In the data below, find the line with "Consultant: Valine is" and the line with "Client: And R4E", then restate both and every line between them exactly, minus the pictures.

:: Information given

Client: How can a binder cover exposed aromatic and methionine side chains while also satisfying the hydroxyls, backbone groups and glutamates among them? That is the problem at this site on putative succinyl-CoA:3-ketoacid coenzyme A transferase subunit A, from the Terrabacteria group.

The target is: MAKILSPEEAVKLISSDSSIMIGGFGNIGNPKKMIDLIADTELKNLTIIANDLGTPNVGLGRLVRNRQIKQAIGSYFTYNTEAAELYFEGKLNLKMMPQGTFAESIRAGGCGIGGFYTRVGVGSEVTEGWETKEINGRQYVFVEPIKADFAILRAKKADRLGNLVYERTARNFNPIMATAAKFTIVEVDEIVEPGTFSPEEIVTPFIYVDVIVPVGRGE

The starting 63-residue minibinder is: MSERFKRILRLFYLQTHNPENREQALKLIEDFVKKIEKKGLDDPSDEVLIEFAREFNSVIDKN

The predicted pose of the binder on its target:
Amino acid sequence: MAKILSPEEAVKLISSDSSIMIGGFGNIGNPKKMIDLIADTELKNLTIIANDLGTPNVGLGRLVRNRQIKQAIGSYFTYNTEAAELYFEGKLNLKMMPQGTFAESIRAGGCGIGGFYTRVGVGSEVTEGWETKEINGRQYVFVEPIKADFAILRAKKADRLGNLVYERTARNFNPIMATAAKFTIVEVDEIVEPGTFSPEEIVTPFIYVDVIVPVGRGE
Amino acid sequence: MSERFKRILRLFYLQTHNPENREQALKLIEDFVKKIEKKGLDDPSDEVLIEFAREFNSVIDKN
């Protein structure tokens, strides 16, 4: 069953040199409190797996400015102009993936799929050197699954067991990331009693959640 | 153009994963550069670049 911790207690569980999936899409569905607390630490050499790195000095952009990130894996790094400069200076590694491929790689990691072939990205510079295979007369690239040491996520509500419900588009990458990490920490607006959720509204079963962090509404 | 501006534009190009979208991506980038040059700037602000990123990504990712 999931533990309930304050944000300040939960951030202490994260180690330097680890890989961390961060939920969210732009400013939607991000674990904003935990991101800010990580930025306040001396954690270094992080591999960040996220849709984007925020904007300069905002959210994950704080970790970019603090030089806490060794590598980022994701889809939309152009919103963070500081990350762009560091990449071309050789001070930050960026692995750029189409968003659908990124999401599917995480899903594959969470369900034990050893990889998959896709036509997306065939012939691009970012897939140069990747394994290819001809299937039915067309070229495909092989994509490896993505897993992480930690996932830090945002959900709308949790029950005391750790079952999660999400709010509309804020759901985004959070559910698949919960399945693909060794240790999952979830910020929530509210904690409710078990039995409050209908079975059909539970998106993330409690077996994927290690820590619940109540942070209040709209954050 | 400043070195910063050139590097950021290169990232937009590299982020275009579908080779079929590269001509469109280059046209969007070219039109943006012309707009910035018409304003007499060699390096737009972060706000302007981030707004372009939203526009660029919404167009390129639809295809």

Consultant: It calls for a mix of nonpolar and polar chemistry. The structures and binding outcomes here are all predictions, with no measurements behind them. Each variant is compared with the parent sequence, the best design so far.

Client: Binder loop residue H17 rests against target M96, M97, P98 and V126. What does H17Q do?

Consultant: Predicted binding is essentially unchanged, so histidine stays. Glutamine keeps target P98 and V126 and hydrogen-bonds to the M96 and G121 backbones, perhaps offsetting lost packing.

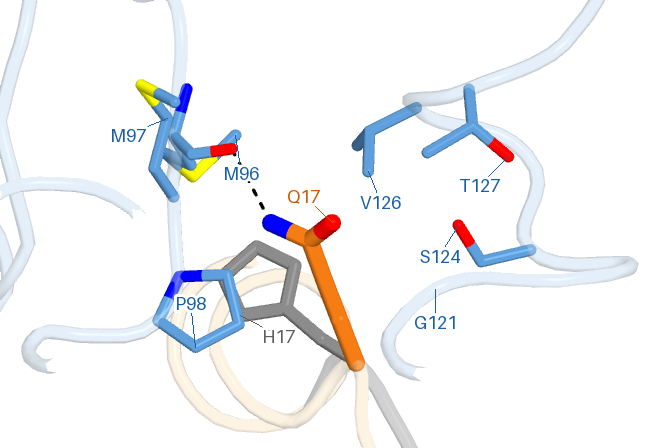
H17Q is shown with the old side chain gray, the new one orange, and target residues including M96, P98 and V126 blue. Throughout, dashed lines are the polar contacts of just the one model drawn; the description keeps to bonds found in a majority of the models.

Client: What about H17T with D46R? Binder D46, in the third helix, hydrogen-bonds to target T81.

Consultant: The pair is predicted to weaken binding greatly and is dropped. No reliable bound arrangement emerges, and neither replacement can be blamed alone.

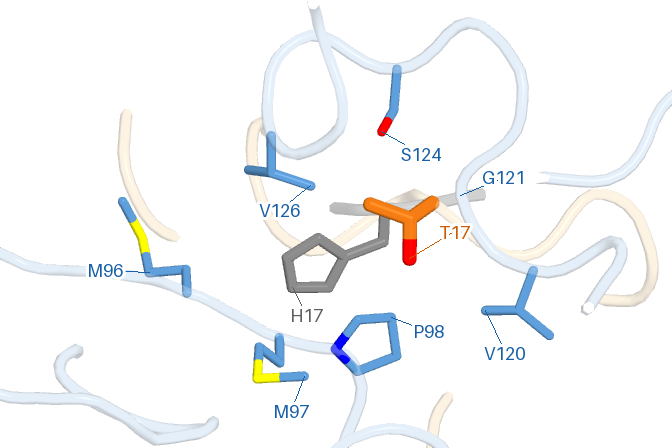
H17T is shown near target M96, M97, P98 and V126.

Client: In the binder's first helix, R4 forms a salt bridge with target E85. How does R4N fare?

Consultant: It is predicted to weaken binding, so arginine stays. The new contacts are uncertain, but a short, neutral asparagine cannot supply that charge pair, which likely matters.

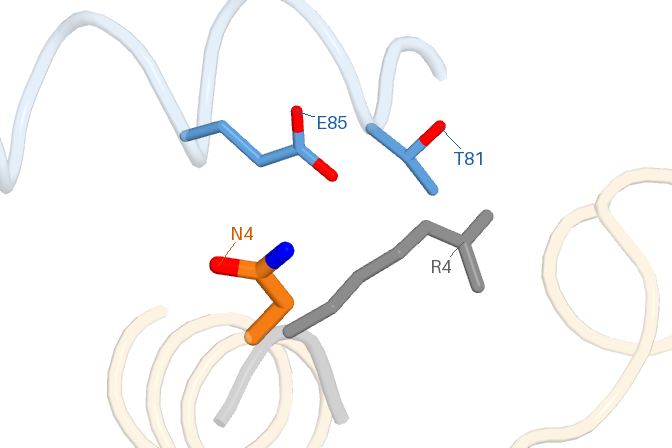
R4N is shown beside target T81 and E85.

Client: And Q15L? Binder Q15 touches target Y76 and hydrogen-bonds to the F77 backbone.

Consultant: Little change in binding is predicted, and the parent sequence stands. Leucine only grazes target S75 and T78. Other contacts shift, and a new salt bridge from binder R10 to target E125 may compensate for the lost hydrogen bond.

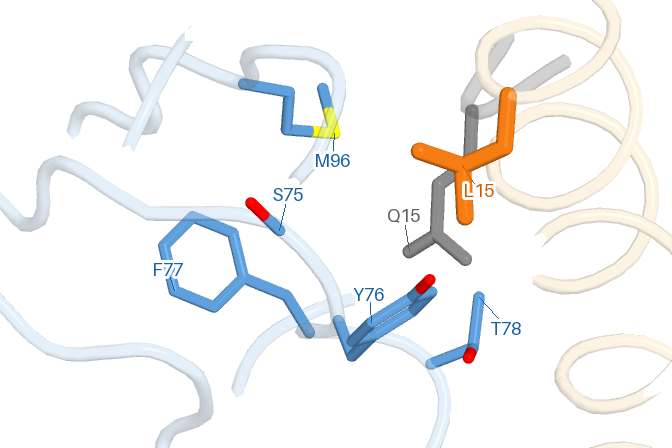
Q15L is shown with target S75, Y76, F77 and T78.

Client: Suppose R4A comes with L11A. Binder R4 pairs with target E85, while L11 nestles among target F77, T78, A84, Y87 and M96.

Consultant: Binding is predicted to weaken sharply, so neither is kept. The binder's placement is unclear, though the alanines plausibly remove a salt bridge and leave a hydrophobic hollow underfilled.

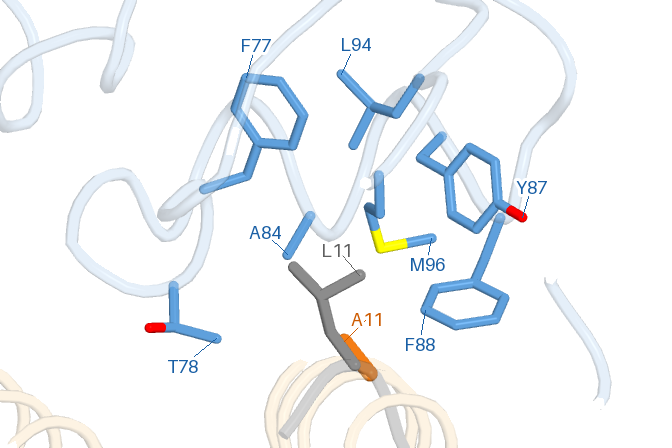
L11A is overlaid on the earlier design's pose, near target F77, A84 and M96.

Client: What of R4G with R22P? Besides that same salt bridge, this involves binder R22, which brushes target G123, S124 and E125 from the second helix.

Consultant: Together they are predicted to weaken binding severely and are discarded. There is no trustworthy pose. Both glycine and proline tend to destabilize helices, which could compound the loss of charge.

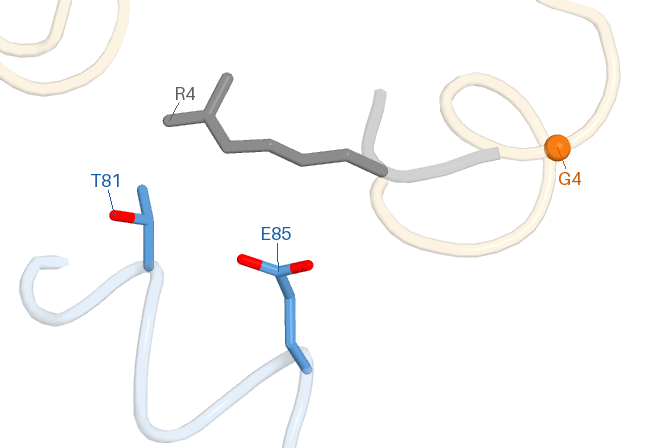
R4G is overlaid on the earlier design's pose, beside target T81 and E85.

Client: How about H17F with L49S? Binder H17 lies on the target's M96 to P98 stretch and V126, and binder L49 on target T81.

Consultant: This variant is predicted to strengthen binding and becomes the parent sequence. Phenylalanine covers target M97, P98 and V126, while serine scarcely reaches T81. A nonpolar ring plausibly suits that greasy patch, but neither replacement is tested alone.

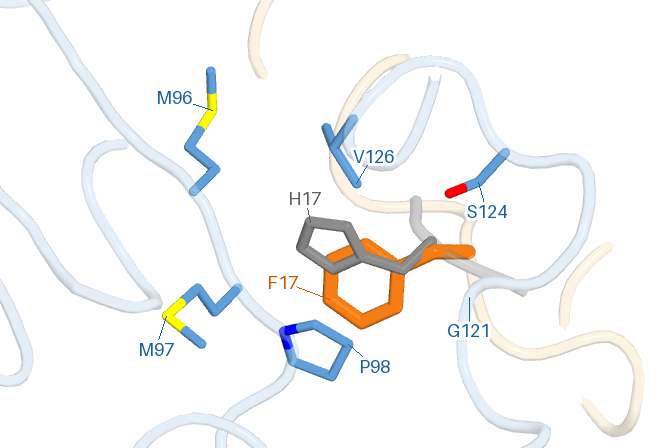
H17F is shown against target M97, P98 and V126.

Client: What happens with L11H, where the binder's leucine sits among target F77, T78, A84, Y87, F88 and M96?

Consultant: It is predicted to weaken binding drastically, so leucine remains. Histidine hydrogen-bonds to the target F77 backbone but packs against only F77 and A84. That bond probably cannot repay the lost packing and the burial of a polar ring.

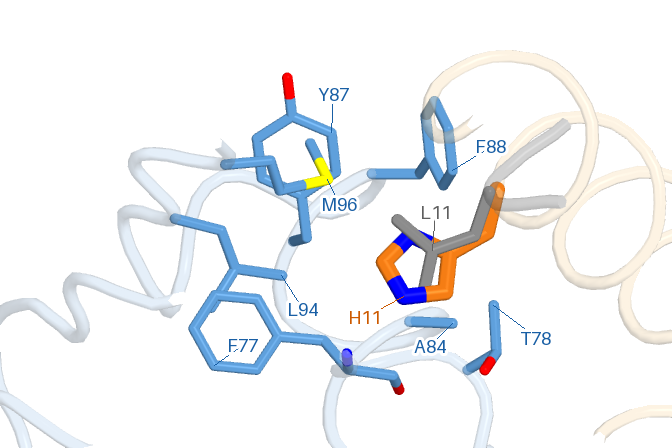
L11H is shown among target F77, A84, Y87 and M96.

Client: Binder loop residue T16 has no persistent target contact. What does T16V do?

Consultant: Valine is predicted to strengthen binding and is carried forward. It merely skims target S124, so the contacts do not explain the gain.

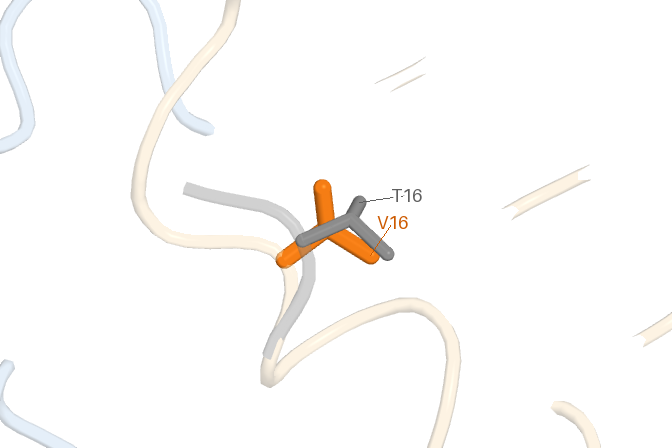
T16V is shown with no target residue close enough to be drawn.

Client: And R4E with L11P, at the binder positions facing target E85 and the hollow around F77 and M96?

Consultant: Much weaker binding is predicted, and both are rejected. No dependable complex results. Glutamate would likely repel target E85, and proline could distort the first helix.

::::
:: Information given

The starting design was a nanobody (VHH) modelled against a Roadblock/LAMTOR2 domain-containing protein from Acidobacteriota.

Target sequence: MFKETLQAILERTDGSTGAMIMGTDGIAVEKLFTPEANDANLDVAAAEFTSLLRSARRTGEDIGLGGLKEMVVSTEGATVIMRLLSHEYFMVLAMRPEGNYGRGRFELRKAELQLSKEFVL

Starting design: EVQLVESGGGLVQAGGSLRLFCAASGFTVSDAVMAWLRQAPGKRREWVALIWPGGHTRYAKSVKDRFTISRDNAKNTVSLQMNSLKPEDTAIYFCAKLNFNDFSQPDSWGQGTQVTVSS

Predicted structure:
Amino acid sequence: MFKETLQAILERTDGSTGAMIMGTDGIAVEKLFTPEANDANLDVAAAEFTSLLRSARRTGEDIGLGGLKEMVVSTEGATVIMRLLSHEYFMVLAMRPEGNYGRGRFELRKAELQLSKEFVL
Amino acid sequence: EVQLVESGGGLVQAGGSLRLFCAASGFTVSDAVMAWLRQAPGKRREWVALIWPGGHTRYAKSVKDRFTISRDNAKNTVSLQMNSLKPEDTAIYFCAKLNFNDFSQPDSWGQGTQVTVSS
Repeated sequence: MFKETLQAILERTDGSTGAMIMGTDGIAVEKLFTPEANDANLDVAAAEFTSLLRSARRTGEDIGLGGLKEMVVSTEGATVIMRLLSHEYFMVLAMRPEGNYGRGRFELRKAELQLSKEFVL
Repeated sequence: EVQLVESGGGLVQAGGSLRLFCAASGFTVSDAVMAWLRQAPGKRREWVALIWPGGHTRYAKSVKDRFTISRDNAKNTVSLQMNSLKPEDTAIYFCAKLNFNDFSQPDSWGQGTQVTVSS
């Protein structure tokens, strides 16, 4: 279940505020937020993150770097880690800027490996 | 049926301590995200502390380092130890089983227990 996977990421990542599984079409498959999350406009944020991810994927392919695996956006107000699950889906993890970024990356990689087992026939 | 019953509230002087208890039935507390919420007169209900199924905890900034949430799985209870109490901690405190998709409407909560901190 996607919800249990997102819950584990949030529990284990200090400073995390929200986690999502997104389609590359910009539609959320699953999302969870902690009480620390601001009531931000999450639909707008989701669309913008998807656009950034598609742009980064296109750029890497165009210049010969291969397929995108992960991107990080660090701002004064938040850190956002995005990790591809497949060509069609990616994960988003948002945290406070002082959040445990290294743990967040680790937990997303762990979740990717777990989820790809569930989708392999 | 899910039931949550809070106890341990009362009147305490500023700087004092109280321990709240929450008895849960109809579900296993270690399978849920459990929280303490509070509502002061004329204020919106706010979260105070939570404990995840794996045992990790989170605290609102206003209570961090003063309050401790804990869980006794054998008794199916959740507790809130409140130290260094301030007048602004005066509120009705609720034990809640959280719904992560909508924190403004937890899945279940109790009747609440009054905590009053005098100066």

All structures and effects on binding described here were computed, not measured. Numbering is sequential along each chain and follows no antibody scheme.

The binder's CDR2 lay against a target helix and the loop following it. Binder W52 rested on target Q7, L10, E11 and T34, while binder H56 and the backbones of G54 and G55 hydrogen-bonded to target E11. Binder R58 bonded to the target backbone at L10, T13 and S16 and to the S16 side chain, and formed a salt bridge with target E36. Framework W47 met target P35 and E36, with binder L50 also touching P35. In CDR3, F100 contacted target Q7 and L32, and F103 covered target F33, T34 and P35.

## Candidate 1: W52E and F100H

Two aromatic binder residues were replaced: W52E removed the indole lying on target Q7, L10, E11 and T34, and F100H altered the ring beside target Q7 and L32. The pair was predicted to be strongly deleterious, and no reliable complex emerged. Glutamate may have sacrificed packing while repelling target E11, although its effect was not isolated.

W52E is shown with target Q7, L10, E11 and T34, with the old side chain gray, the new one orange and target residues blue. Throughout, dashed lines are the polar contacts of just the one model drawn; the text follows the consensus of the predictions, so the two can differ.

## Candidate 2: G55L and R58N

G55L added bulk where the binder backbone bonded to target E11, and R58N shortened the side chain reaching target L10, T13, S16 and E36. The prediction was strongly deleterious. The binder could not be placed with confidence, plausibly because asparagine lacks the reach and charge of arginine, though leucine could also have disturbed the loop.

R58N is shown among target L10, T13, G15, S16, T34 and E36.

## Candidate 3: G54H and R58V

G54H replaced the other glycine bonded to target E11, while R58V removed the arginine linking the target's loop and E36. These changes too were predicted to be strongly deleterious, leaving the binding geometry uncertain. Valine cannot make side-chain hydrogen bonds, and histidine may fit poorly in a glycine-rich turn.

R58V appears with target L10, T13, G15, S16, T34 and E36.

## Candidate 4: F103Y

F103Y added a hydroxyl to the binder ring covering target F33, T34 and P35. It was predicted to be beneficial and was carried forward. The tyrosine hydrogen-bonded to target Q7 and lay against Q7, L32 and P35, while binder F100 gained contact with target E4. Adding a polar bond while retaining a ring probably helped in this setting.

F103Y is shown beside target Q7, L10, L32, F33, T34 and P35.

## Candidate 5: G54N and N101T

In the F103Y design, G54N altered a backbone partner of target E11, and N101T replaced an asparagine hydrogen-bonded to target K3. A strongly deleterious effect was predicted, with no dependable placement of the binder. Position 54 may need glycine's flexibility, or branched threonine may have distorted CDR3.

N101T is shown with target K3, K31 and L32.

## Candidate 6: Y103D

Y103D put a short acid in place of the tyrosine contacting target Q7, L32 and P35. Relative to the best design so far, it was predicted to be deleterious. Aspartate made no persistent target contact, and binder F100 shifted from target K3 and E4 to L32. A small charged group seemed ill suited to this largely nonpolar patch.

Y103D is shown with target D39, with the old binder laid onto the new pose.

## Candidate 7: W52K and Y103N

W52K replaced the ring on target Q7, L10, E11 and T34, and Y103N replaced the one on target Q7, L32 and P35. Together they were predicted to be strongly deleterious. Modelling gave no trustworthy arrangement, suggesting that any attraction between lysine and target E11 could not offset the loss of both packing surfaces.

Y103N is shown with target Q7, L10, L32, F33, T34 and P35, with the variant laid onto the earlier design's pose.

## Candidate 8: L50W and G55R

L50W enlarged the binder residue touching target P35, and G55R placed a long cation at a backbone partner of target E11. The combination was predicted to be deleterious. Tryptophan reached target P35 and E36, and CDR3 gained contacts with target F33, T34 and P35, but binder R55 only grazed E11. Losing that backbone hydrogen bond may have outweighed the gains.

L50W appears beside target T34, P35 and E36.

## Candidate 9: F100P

::::
:: Information given

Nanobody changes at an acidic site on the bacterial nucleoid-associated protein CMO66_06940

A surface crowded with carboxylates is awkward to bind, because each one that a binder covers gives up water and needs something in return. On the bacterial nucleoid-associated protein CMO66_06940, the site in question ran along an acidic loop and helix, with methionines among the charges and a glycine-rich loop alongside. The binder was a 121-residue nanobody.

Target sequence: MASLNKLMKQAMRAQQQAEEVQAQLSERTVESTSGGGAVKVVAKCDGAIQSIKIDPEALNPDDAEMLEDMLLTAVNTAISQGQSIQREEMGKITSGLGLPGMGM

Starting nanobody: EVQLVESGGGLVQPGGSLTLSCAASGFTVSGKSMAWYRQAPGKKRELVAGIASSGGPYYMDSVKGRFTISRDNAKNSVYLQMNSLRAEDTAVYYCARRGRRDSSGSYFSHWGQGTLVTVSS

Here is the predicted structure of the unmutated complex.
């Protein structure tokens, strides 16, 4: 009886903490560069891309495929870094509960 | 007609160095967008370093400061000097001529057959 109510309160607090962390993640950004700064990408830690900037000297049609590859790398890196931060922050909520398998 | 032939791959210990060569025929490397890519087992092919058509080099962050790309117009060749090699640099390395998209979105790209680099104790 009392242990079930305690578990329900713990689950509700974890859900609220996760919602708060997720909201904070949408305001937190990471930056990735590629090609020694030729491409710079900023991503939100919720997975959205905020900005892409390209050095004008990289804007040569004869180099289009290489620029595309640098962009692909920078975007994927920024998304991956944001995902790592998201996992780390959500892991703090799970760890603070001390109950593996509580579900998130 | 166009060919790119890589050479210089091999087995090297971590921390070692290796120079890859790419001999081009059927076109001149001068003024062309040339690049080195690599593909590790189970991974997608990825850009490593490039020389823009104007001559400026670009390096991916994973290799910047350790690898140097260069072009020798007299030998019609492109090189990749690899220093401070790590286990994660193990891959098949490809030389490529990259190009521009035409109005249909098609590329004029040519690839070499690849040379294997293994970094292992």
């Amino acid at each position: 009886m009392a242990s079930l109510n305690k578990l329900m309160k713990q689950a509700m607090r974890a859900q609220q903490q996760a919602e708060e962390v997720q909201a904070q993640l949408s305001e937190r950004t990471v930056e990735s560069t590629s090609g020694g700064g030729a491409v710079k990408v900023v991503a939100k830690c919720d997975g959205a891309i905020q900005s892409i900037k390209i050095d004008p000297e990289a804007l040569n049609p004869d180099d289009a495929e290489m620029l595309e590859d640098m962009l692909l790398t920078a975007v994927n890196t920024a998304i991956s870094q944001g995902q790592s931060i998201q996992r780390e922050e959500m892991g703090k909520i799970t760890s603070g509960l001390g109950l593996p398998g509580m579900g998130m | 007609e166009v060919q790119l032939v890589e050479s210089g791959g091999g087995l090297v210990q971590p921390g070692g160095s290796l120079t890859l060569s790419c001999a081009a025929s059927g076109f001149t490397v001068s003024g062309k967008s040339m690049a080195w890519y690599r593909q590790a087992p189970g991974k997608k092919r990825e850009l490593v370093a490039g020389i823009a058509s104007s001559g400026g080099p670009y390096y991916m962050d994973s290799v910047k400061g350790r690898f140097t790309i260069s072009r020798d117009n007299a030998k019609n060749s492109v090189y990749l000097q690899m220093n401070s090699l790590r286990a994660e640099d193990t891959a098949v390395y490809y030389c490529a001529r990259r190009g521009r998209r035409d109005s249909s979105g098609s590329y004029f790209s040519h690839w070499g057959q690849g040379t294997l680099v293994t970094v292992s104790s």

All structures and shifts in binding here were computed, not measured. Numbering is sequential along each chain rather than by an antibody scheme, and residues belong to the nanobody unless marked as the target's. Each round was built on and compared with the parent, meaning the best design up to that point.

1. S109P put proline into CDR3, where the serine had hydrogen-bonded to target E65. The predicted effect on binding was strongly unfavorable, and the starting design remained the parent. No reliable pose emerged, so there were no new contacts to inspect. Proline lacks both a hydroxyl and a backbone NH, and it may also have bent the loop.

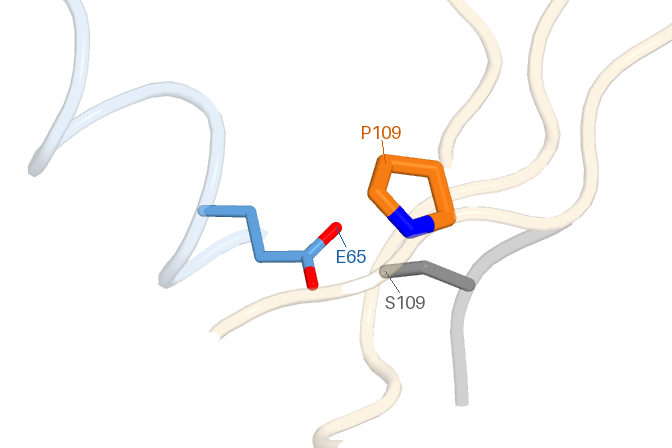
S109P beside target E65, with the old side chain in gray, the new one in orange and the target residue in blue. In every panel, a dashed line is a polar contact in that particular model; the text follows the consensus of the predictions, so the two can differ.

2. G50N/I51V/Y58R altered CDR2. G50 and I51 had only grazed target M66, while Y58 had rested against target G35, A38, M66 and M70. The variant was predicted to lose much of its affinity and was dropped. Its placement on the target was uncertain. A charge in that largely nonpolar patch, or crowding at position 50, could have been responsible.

::::

• Output for this task
Consultant: Valine is predicted to strengthen binding and is carried forward. It merely skims target S124, so the contacts do not explain the gain.

T16V is shown with no target residue close enough to be drawn.

Client: And R4E with L11P, at the binder positions facing target E85 and the hollow around F77 and M96?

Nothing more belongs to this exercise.